Toll. Da sind zwei Laden. Ehrlich gesagt sind da vier, wenn man die ganz kleinen unten mitzählt.

Planlos schaue ich runter. Ja, Ehne-mehne-muh spiele ich jetzt sicher nicht. Ich will mich schon bücken, als ich zwei Hände an meiner Taille spüre, die mich aufheben und auf die Arbeitsplatte setzen. Er zieht die Lade ober der kleinen heraus und zaubert ein Geschirrtuch hervor. Süß, mit lauter Dirndln drauf.

Bevor Miguel aber wieder zurück auf seinen Platz geht, verharrt er vor mir. Das Tuch hängt um seinen Nacken. Seine Hände ruhen auf meinen Oberschenkeln. Er bläst sich ein Haar aus der Stirn. Er riecht nach Rauch, das kann man deutlich merken. Aber das macht nichts, er ist sowieso ein Typ dafür, keinen wundert es. Miguels Blick ruht nun auf meinen Oberschenkeln.
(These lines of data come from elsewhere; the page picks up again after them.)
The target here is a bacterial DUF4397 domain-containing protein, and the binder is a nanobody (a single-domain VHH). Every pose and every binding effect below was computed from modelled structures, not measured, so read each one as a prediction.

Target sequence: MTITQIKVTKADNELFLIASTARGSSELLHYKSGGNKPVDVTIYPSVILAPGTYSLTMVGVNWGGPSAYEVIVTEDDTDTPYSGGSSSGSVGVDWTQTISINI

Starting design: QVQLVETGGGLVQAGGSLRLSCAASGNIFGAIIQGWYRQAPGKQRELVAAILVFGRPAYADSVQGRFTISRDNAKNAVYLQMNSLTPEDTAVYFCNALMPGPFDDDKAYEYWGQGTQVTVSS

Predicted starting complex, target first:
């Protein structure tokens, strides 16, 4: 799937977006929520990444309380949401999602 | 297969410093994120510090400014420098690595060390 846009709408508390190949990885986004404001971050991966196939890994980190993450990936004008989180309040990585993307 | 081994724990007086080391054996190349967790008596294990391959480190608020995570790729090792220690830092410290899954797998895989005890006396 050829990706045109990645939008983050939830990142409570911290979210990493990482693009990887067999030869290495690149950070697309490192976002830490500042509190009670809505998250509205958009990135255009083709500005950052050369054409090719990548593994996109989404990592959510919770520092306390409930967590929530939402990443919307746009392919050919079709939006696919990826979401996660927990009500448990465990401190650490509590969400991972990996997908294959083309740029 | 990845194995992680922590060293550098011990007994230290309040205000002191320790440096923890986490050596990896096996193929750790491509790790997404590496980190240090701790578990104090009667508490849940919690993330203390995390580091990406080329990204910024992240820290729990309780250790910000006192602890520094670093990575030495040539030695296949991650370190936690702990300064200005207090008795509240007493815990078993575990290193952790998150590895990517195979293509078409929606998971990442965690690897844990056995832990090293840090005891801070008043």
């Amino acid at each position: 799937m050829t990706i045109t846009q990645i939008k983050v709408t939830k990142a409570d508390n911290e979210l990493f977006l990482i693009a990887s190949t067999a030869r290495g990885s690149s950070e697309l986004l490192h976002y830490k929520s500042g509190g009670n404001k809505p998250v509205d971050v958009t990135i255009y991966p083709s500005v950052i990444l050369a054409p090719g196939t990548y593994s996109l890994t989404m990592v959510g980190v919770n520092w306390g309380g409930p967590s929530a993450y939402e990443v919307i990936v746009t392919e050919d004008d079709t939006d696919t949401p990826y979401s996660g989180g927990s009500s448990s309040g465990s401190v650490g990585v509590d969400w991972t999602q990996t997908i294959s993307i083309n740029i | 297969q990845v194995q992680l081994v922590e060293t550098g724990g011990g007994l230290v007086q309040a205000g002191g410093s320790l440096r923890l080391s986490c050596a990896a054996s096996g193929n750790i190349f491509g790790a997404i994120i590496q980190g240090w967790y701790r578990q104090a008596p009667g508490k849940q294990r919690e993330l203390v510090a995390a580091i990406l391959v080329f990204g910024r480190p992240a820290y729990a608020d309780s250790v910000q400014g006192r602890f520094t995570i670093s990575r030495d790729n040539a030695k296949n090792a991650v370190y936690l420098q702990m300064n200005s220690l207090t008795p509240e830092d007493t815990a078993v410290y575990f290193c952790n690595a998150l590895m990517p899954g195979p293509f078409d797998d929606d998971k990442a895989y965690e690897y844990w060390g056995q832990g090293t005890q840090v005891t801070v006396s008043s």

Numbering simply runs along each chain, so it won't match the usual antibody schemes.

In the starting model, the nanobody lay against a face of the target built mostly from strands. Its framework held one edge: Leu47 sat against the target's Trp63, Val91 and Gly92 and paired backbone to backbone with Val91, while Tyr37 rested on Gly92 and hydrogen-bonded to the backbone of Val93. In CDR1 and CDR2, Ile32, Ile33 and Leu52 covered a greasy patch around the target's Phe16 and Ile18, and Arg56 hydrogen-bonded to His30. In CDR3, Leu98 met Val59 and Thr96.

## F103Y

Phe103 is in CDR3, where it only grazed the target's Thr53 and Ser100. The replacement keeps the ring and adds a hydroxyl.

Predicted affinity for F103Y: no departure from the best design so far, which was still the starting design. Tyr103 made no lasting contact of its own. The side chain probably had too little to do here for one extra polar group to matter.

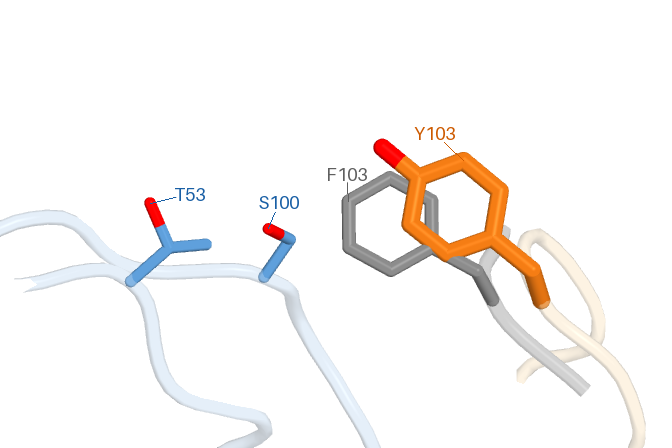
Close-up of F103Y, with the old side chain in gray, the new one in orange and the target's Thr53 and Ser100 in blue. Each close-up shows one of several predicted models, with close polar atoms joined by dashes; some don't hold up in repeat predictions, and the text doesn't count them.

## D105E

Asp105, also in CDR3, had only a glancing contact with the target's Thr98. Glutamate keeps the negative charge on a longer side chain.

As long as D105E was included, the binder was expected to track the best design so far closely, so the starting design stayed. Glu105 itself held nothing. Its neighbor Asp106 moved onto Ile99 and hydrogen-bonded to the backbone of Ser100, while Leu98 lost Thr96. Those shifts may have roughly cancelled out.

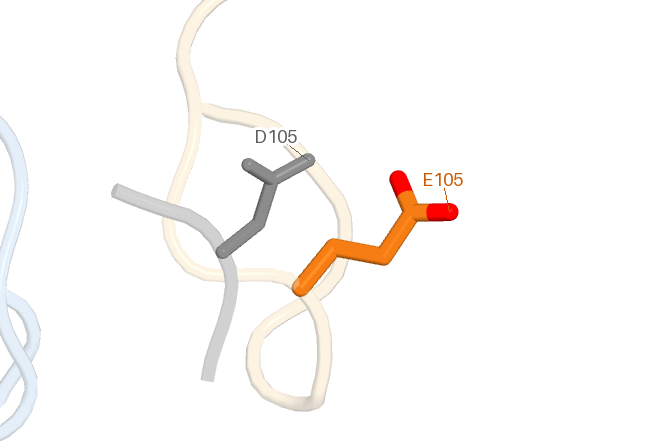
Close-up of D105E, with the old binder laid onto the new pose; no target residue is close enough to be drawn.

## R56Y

Shit, ich habe mich vor zwei Tagen das letzte Mal rasiert. Ich sehe aus wie ein Pavian. Nur, dass seine Haare im Gegensatz zu meinen, weich und flauschig sind. Ich sehe beschämt zur Seite. Röte schießt mir in die Wangen. Miguel aber kümmert das wenig und begutachtet mich weiter. Seine warmen Blicke sind wie tausend Federn auf meiner Haut. Es fühlt sich wunderbar an.